## [REQUIRED ACTION]
Each line below with the word "third" needs to be copied.

Top of DATA PROVIDED

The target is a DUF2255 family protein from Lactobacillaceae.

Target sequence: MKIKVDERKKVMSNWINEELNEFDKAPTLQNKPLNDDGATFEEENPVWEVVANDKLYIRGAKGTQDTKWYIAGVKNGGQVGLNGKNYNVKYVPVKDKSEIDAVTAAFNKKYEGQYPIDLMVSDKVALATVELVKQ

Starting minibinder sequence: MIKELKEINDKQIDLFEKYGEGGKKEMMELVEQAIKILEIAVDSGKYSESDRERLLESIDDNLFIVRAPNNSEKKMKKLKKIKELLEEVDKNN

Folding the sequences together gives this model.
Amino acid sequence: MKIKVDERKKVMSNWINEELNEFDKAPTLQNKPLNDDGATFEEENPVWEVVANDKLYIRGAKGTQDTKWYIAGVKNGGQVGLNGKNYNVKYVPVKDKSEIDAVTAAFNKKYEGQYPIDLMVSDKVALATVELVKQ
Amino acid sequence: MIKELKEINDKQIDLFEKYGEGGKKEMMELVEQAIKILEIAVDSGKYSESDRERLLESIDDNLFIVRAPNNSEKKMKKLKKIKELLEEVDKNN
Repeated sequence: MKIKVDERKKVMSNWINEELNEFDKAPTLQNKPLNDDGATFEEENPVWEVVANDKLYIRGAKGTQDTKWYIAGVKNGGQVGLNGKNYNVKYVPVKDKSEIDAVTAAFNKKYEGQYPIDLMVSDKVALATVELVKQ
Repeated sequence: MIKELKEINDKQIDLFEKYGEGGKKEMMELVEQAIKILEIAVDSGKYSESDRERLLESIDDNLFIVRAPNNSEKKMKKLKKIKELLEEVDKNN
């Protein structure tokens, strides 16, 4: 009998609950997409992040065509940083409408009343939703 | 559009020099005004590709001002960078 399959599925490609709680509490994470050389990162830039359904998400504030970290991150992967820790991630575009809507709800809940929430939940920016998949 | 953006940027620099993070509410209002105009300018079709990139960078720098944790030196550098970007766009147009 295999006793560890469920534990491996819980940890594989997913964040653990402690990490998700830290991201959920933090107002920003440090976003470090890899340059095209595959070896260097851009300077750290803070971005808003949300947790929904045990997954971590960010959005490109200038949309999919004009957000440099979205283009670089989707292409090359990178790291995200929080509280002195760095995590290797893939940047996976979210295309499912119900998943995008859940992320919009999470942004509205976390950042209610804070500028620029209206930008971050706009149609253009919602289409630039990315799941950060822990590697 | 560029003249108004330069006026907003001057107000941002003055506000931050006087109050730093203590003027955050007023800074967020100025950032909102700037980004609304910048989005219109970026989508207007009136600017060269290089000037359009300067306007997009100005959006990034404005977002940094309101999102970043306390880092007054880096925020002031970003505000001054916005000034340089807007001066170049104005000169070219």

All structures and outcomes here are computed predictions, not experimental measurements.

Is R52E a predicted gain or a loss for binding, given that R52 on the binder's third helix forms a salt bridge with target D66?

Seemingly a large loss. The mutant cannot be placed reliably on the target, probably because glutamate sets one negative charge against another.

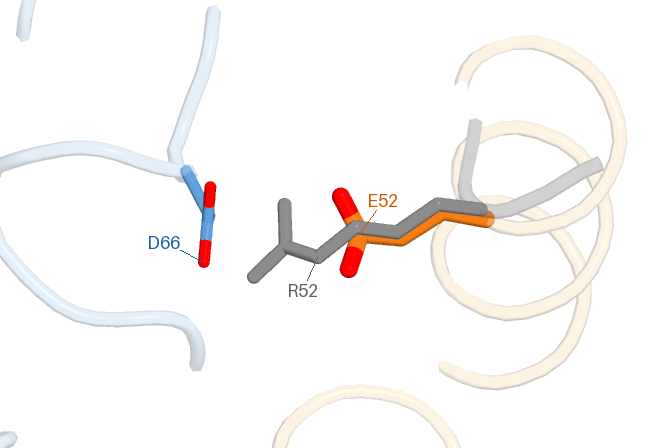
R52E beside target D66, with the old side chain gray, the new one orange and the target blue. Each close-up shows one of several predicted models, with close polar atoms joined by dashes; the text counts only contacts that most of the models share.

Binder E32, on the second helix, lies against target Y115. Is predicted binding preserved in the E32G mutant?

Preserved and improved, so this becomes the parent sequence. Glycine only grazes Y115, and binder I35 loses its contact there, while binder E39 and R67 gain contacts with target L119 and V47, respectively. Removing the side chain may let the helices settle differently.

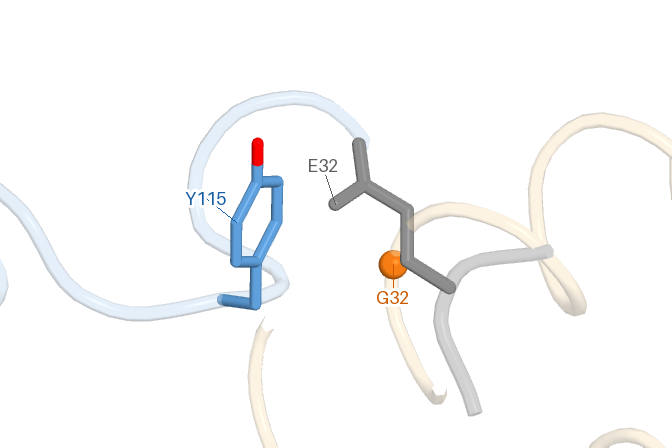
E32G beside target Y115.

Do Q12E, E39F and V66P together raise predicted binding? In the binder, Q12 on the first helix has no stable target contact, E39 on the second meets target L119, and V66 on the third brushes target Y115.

Bottom of DATA PROVIDED

## [ANSWER SPACE]
Is R52E a predicted gain or a loss for binding, given that R52 on the binder's third helix forms a salt bridge with target D66?
Do Q12E, E39F and V66P together raise predicted binding? In the binder, Q12 on the first helix has no stable target contact, E39 on the second meets target L119, and V66 on the third brushes target Y115.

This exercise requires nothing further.